Say to each one courage, courage and confidence. That is all that is necessary, she wrote to Mother Maria Lebesque in 1830. Courage and confidence, but above all great confidence was a variation on the theme which appears in almost every personal letter she wrote. Clearly it was a prayerful wish she offered others.
To each and everyone Marie Madeleine still says: Courage and confidence, knowing that we in our turn are called to make a difference in the world.

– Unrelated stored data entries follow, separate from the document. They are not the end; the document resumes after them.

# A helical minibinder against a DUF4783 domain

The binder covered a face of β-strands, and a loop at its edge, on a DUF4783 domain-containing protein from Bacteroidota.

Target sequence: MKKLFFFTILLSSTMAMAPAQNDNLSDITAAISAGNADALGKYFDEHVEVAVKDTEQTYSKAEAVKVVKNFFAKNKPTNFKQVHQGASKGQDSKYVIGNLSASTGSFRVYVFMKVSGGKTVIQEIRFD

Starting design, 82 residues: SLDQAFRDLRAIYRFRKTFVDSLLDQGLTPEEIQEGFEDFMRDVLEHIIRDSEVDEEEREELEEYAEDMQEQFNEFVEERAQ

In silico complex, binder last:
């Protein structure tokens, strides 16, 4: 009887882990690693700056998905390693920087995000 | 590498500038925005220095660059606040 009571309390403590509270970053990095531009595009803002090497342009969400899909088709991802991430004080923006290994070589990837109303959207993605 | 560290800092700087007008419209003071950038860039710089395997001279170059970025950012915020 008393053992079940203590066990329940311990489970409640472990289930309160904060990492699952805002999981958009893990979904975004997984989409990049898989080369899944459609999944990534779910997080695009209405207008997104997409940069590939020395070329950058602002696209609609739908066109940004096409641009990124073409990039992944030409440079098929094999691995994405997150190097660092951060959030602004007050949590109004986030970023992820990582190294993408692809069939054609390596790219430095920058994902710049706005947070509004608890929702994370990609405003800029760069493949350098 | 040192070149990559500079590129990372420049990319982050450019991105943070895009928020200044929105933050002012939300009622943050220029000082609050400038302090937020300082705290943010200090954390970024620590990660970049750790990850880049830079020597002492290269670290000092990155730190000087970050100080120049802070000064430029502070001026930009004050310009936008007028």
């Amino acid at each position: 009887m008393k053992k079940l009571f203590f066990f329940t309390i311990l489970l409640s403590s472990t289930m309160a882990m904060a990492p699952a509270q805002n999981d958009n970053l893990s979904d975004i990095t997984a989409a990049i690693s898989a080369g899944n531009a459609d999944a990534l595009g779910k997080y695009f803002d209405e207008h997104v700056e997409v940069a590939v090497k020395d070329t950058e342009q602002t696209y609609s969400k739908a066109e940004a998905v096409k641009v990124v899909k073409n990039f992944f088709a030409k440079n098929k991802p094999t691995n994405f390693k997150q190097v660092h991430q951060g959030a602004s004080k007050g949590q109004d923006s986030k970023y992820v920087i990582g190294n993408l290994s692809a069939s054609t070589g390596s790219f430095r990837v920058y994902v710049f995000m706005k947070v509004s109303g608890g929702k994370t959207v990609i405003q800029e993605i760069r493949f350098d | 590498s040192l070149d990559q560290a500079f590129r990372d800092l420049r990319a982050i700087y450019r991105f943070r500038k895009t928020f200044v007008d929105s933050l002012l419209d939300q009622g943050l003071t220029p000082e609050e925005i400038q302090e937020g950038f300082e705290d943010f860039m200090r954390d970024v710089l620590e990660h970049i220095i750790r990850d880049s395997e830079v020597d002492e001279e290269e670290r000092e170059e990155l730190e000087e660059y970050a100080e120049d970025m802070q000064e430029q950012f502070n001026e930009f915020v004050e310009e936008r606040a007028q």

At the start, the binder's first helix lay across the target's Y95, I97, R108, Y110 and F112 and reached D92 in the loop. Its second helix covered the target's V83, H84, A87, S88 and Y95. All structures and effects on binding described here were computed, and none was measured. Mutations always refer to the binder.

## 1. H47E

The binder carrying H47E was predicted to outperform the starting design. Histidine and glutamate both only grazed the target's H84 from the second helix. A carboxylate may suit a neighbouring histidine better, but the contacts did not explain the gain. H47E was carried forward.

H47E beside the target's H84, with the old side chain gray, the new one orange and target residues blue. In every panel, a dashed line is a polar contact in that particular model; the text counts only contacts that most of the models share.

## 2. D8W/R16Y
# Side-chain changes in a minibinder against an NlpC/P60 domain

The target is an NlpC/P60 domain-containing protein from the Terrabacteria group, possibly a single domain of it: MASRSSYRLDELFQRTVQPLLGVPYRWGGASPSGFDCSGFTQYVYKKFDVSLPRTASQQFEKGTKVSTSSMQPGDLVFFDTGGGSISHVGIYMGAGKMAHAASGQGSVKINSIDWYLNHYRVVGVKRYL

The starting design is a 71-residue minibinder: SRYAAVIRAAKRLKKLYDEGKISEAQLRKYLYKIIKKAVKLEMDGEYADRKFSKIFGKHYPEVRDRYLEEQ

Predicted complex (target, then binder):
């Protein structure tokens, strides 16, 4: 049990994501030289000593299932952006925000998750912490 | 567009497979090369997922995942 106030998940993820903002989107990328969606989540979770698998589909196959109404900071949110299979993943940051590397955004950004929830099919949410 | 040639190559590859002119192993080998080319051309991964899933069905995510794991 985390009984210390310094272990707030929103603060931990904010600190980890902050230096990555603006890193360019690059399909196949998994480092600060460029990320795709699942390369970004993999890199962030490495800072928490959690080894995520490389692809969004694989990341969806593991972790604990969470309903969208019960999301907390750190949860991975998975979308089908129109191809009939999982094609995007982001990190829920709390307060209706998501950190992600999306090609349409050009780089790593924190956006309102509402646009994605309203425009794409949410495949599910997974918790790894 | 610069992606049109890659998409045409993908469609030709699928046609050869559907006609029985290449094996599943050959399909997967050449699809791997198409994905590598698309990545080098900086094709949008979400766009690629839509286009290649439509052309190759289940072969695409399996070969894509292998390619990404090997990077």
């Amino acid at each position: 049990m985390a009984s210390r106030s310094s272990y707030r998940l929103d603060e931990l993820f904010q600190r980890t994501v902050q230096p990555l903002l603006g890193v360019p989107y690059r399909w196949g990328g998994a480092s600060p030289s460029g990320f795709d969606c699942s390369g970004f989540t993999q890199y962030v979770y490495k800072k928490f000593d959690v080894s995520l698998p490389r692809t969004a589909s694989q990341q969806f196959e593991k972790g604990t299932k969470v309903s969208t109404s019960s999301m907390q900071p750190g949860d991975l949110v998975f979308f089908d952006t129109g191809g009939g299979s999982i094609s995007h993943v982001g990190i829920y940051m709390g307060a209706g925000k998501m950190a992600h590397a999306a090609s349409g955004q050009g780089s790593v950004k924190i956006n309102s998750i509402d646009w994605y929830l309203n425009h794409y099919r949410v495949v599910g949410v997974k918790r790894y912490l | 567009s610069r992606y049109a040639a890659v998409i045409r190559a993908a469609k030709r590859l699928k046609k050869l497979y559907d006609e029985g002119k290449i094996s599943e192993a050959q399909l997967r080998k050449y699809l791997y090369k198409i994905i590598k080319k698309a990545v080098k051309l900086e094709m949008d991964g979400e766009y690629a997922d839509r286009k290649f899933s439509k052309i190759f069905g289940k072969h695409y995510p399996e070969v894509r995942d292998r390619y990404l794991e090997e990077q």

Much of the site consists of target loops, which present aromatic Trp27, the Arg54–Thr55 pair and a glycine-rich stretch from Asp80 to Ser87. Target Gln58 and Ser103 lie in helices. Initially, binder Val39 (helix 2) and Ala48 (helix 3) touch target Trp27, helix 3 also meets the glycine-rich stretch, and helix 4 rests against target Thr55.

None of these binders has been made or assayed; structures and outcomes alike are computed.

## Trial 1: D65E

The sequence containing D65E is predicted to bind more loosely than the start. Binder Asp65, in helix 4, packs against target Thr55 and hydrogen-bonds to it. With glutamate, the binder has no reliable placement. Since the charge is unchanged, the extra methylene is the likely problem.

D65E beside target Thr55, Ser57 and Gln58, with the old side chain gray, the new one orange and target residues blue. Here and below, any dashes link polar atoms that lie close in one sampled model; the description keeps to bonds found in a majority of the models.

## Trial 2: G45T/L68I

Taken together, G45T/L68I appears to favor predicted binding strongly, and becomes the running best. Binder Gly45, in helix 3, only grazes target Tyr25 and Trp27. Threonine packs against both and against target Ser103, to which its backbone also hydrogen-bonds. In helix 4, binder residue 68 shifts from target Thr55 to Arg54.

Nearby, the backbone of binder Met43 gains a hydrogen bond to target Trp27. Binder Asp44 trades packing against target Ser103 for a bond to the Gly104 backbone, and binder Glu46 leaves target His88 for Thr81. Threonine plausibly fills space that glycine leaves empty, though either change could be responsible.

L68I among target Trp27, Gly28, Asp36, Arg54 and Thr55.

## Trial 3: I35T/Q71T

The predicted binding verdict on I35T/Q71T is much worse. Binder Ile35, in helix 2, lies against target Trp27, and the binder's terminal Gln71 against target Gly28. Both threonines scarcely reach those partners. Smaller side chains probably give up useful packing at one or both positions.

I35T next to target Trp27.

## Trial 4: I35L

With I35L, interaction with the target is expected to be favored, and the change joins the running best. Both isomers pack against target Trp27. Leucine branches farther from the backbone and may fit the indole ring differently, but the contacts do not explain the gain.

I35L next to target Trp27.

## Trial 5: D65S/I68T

In her Memoirs, Marie Madeleine writes that she gives the details of the experiences leading to the foundation of the Society in order
Her death, Paris, Easter Monday April 5th 1858
On Easter Sunday, the day before her death, Marie Madeleine was visited by Léon de Bonnault, one of her grandsons. On Easter Monday, lovingly surrounded by her sisters– the members of her still young Society — Marie Madeleine died. Marie Madeleine was buried in the little cemetery attached to the orphanage she had founded at Gentilly in the southwest of Paris.
Her body remained at Gentilly until 1904. Then, because of anti-clericalism in France and the subsequent suppression of religious houses, it was taken, with full permission of the civil and ecclesiastical authorities, to Upton Hall Convent FCJ, near Birkenhead in England.
There it remained until June 1980 when it was moved once more, this time at the request of the postulator of the Cause of her Beatification and Canonization. Marie Madeleine’s body was interred in the chapel at Stella Maris Convent FCJ, Broadstairs, England.
One last journey awaited her. In September 2012 her remains were moved a final time to the Church of St. Dominic in Paris, in the very neighbourhood in which she had lived and died. More…
Marie Madeleine had declared that she counted for nothing in the foundation of the Society, but at the time of her death, amidst the sorrow of her sisters, there was rejoicing and gratitude for the way she had so deeply collaborated with the desire of God for her life’s mission.
The gratitude and the joy remain ours today!